Jesus name is given to Mary but she, in turn, makes Jesus name known. To a faithful Jew, that God would take human form is ridiculous, but that God would be named is equally unthinkable. And then there is the ritual of circumcision. Jesus enters the covenant people. But there might be a whisper back to something else in Exodus. There the people are told that they may keep slaves, but for seven years and then they must be released. If a slave does not want to leave he or she can make a contract with the master and the sign of this is that the person’s ear is pierced with an awl – binding servant and master together.
Philippians uses this language of doulos – slave or bondservant - for Jesus. In circumcision God binds Godself to this incarnation and, perhaps, offers a small shadow of what is to come.
Yesterday I watched the U2 video for a Song for Someone. The main character is played by Woody Harelson. It is a short story about a man who has been in prison for many years being released. Without words it perfectly portrays both the excitement and fear, and there is a lot of fear, of a man who is about to accept freedom. His daughter, who we know was an toddler when he came to prison, comes to pick him up. They conversation in the car is awkward but as they begin their journey his expression has changed from nervousness and fear to a more hopeful freedom.
In the Bible the invitation to freedom which is made to Zechariah and Mary and the Shepherds comes with a warning – do not be afraid. Stepping out of what we have thought of ourselves and our lives can be a frightening experience – but we are invited into a new place.
The poem which I mentioned before – heaven and earth in little space is actually about Mary. She is described as a rose – in that rose contained was, heaven and earth in little space. You see, that is what Jesus makes possible, for us to contain heaven and earth – not as God like he was – not as incarnation – but as those who allow ourselves to be more and more poured out and more and more filled with the Holy Spirit.
I quoted John of the Cross, later in the same poem God says to Word, “whoever resembles you most, satisfies me most”. We are called to resemble, to become a true likeness of God in Jesus. No wonder the angels tell people not to be afraid.
The passage in Philippians says – let the same mind be in you as was in Christ Jesus – that is that we do not cling to status or power, but that we humble ourselves. That we do not see our position and fortune as a sort of lever in life but that we seek the pleasure of God.

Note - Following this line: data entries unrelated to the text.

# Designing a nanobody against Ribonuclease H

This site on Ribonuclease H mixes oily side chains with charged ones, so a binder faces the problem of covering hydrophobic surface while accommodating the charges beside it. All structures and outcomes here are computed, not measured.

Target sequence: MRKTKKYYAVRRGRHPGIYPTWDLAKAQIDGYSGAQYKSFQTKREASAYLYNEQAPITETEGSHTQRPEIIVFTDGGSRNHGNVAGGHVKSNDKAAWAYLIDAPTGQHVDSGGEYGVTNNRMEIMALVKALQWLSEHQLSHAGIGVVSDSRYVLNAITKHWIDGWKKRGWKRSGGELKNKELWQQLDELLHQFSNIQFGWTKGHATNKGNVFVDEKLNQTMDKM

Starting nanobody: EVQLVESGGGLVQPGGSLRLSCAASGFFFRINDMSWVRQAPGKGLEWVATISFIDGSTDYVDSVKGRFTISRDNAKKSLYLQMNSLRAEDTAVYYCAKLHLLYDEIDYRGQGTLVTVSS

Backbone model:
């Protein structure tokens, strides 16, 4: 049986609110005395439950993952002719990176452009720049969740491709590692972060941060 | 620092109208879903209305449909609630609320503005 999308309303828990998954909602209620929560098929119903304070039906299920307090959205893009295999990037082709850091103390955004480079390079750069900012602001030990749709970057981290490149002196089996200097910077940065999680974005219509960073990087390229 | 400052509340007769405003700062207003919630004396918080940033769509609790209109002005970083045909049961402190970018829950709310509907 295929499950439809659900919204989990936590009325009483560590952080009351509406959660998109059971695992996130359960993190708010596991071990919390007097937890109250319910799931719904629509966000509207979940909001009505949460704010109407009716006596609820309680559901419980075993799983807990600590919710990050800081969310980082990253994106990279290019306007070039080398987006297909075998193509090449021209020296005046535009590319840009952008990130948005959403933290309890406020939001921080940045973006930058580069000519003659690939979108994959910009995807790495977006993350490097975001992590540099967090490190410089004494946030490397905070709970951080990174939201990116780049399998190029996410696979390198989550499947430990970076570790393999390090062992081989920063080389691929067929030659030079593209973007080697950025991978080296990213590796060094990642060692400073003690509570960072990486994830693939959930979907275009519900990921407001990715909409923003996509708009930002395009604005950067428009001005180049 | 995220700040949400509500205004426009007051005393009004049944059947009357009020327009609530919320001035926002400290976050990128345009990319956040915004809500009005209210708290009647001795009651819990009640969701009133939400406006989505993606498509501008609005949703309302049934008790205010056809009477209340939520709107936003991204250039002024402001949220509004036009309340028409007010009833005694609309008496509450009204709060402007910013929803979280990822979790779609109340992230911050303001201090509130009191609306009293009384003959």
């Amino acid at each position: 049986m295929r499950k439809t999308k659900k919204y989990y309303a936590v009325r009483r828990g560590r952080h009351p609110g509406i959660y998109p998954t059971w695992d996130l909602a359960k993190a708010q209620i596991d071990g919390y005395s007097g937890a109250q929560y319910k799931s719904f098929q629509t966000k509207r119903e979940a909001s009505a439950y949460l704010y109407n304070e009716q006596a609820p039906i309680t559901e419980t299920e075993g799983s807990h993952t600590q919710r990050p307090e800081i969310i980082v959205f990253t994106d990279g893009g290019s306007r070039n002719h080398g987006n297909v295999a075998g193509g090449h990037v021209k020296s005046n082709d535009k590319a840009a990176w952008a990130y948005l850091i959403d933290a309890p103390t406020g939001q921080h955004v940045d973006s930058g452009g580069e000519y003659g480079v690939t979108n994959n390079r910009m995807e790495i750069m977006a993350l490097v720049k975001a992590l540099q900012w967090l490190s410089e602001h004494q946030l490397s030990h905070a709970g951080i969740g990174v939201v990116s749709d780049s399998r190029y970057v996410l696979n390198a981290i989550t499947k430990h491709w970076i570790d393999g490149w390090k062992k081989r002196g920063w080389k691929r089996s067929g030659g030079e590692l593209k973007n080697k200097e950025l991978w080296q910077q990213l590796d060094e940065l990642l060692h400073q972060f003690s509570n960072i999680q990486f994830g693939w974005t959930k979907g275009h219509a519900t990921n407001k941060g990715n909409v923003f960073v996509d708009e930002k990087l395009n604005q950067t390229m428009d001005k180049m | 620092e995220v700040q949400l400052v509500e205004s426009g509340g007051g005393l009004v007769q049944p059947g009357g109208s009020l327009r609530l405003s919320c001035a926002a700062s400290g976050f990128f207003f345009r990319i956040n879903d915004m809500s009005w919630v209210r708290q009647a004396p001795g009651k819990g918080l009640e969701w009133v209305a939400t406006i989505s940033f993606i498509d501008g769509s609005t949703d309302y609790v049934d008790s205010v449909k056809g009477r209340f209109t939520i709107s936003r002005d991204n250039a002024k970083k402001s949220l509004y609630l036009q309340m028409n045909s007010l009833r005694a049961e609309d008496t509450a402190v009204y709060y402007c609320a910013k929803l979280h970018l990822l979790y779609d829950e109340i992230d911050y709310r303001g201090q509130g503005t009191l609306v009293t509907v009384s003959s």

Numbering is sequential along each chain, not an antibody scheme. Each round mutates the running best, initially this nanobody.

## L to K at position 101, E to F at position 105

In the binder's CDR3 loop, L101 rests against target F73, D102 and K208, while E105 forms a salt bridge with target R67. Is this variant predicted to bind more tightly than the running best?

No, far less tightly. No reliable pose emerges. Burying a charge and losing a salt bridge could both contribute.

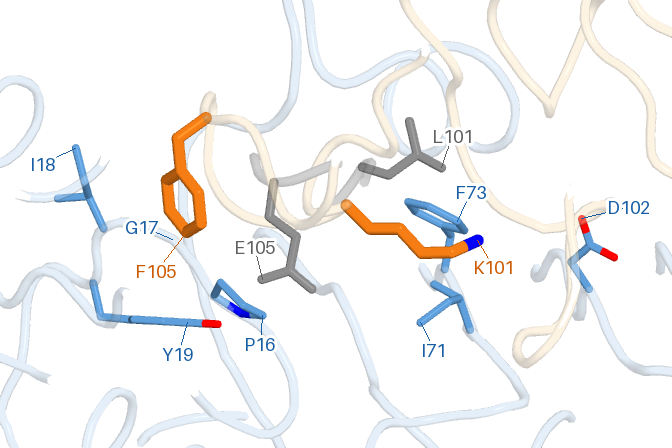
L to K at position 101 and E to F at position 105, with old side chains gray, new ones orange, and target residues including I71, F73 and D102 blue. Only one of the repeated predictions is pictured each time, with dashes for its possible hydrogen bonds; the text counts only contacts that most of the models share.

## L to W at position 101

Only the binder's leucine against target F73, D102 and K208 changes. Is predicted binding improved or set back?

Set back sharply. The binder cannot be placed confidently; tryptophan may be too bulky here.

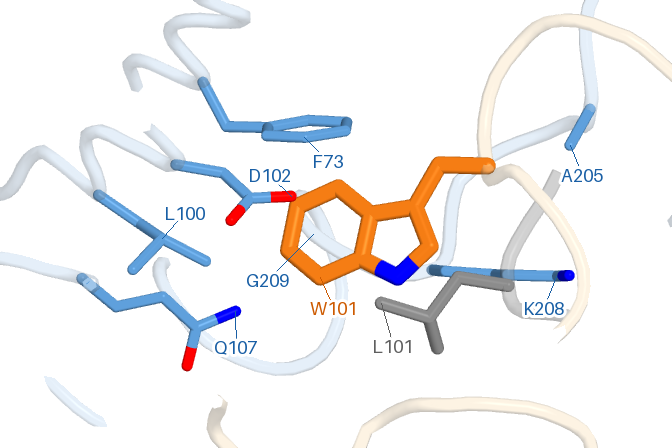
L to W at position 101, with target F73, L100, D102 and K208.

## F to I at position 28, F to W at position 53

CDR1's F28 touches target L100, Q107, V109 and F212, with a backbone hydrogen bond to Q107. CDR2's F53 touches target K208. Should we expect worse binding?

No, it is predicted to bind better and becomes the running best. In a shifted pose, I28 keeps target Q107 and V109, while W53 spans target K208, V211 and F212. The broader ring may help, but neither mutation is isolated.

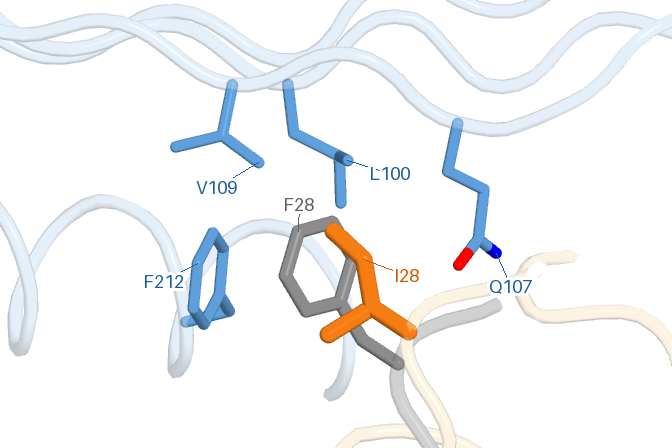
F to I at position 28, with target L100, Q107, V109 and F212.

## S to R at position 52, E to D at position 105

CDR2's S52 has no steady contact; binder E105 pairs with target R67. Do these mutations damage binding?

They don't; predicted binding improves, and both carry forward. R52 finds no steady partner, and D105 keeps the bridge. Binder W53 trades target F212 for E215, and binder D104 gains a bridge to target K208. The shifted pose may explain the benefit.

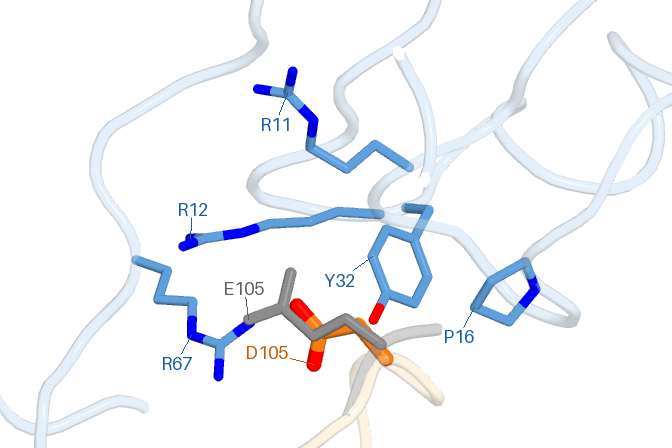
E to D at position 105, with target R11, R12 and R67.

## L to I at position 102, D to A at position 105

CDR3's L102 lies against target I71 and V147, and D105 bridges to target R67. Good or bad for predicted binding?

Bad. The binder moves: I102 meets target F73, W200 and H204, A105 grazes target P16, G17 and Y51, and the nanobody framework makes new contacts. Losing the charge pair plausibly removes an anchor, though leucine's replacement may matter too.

And this is a dangerous journey, as we seek to become a little space for heaven and earth. In a world which values the big and the brave, the bold and the brash looking at this tiny baby makes no sense – but there are two sorts of ridiculous, the one we tend to want to believe – that we are invincible and we can scale the heavens by our own efforts and this other ridiculous, that we take who we are, that we see the brokenness of our world and that we look at this little space of meeting and find everything there.
Near the end of the Poem “Marina” T. S. Eliot gives Pericles these words, I am stealing them away to fit our purpose (although Eliot might have been saying this too).
‘……let me, Resign my life for this life, my speech for that unspoken, The awakened, lips parted, the hope, the new ships”

Let us, then resign our lives for this life of little space, our speech for heaven and earth unspoken – that awakened, lips parted we may in hope receive the bread of heaven.